Here, he is conflating the introduction of the IFP (and subsequent code commit by Bitcoin ABC) with "a minority gaining tremendously at the expense of the majority". However, as explained above, this isn't the case, because the IFP doesn't touch Bitcoin's inflation.
Conclusion
As outlined above, "sound money" is "currency that is a store of value". Historically, fiat currencies have hyperinflated, destroying their currency's purchasing power, and ultimately their soundness. The statement that "the IFP destroys BCH soundness" is WRONG, and is based on a misunderstanding of history, "sound money", and Bitcoin itself.
Thanks for reading!
Like your other article about adoption of BCH failing and what to focus on, but this article is a total plain crash. Soundness of money is indeed the central critique to the IFP/devtax. Gold was sound as nobody could print more of it, but indeed had drawback of being too heavy. Paper currencies and bank promises solved this but had drawback of being inflated or default. Crypto is revolutionary in that it can offer the soundness of gold, while also being light and digitally transferable.

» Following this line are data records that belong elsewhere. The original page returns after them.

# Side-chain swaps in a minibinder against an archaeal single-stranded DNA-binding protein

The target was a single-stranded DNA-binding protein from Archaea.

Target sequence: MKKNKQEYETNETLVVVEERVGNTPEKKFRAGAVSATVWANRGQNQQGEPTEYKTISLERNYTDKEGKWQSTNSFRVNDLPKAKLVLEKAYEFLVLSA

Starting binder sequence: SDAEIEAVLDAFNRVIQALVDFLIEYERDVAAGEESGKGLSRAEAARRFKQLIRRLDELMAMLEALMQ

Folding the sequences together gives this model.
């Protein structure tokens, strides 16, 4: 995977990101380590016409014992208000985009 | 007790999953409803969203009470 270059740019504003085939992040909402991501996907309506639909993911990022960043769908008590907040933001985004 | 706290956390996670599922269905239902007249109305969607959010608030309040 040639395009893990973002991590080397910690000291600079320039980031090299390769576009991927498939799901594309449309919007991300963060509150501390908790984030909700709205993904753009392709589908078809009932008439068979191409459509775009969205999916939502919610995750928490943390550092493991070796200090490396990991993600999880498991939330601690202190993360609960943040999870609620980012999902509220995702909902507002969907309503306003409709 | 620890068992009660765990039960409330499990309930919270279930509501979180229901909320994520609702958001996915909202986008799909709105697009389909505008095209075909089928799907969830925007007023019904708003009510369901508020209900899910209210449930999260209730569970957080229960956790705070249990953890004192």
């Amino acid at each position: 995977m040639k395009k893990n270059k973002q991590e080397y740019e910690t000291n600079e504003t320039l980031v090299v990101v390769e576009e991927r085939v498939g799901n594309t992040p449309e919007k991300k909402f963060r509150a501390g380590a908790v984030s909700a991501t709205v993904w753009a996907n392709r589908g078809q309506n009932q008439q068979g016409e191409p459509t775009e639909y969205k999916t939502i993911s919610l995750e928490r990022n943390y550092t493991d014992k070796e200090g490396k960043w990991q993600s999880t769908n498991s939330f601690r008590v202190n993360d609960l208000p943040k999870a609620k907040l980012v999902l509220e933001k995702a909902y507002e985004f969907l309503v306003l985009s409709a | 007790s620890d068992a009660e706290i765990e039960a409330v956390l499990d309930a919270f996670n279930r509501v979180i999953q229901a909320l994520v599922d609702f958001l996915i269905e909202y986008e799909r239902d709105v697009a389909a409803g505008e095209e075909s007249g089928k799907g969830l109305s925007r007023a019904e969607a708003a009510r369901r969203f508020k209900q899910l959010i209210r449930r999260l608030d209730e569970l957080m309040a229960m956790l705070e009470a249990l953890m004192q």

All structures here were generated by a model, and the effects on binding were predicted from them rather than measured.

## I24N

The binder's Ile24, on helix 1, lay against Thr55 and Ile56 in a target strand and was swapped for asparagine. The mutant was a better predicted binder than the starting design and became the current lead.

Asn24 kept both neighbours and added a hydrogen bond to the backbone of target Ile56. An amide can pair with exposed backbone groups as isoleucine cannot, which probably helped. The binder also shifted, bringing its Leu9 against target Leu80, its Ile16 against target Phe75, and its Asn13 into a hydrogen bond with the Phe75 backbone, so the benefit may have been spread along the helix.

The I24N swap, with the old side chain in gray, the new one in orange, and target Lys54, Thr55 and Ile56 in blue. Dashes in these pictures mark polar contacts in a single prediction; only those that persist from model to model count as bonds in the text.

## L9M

IFP reduces, the already low, security by diverting piece of inflation away that funds it. Diverting this piece to select few dev's increases centralization of development as it discourages all other devs/clients working for free to increase value of their stash, that will quit.
Voluntary donations for infrastructure work, as proven by Linux, Bitcoin in early days, Ethereum, and Bitcoin Cash since inception. Yes, it's not easy to get donations, but they do come when you prove to create value and are grateful when you receive them.
The problem with fiat money is not that there is more money being created, like with companies one can inflate stock supply as long as more value is received in return for that new supply, the company and it's stock will go up from the deal. It's when the newly issued coins/shares are given to someone that does not offer enough value in return that will cause the transaction to be negative and lower the value of all shares or coins in circulation.
This is exactly what would have happened with the IFP/devtax. Even when overall inflation is not increased, the loss in security, the loss in dev activity from decentralised motivated devs, the loss in moral high ground and loss in idealists, spokespeople, holders and promotors, all would cause the overall adoption and value of BitcoinCash to go down.